■ Brief ■
Every line in the records below that holds "SRPBCC" must be identified and copied.
*** Data for analysis Section Begins ***
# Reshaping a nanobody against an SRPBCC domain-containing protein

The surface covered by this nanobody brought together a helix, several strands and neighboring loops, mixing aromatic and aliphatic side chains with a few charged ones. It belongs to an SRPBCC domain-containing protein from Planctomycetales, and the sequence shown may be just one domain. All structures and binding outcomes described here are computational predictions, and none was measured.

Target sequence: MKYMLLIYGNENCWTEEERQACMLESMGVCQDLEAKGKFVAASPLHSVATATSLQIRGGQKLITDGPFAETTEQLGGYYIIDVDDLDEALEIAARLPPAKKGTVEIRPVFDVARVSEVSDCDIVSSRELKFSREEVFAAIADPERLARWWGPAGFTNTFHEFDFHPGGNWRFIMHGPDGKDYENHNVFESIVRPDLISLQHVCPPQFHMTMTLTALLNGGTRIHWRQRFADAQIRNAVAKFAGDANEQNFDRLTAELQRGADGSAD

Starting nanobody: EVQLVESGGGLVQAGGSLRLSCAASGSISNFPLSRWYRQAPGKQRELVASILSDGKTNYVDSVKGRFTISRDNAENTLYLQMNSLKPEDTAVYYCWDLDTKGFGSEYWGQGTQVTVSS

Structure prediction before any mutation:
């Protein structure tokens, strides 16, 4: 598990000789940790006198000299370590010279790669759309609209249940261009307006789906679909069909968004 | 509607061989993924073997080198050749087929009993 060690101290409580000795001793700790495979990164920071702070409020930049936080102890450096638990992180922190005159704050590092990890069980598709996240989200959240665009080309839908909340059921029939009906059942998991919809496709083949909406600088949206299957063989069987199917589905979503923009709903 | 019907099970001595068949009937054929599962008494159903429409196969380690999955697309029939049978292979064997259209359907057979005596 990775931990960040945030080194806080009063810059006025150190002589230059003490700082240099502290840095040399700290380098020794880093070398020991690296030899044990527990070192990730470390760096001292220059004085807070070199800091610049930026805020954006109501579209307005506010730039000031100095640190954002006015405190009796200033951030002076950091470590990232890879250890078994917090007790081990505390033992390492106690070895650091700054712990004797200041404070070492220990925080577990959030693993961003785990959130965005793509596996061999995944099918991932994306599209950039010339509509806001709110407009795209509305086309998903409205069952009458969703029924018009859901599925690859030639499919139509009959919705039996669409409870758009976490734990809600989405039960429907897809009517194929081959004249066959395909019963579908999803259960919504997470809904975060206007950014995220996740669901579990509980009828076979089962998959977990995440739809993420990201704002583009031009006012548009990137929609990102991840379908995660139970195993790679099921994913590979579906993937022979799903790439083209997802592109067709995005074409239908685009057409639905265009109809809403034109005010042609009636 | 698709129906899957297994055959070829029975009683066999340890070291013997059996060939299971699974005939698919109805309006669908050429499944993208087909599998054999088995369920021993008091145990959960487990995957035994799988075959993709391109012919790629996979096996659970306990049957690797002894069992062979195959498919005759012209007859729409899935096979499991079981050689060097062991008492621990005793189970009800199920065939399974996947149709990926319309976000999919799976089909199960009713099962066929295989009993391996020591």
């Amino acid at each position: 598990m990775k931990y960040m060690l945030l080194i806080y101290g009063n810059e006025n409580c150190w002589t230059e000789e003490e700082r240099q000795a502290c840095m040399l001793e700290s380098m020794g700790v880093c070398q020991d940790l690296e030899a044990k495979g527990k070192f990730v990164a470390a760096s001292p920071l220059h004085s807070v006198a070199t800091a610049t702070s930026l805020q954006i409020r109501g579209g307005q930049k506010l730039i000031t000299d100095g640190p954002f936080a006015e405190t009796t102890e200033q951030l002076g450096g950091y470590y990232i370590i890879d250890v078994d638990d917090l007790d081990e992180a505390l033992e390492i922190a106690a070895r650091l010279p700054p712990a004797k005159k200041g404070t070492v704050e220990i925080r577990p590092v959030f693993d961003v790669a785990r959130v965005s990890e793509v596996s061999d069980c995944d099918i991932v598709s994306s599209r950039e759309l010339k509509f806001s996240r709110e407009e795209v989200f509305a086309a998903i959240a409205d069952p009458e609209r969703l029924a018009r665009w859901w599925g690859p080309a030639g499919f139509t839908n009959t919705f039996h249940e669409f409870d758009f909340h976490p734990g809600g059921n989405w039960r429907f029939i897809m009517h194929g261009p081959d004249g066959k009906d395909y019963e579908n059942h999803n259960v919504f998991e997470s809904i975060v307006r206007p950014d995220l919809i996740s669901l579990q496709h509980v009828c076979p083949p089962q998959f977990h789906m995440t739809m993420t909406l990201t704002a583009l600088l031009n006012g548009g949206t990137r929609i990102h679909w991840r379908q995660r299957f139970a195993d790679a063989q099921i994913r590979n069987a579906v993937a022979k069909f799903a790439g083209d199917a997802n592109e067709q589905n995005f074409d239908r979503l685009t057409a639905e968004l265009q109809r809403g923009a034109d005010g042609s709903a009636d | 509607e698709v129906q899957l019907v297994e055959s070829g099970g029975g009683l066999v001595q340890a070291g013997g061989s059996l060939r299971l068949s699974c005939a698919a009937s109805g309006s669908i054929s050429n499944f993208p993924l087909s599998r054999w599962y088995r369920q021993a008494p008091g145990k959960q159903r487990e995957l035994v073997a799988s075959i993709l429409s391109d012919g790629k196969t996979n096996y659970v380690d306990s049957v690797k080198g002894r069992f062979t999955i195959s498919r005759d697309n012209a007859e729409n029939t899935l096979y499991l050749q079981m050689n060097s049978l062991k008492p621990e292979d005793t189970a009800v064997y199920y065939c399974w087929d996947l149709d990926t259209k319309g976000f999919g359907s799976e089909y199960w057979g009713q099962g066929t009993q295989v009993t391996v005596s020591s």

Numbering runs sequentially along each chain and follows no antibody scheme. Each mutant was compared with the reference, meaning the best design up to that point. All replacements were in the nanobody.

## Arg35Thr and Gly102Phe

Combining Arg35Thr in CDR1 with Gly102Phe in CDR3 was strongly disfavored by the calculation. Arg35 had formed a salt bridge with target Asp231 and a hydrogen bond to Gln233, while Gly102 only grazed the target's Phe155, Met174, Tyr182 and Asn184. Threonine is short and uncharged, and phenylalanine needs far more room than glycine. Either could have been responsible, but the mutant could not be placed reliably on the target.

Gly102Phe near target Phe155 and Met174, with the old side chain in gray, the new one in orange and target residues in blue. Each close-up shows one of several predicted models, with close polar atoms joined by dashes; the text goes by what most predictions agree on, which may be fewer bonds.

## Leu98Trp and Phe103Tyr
*** Data for analysis Section Ends ***
■ Solution for this problem ■
# Reshaping a nanobody against an SRPBCC domain-containing protein
The surface covered by this nanobody brought together a helix, several strands and neighboring loops, mixing aromatic and aliphatic side chains with a few charged ones. It belongs to an SRPBCC domain-containing protein from Planctomycetales, and the sequence shown may be just one domain. All structures and binding outcomes described here are computational predictions, and none was measured.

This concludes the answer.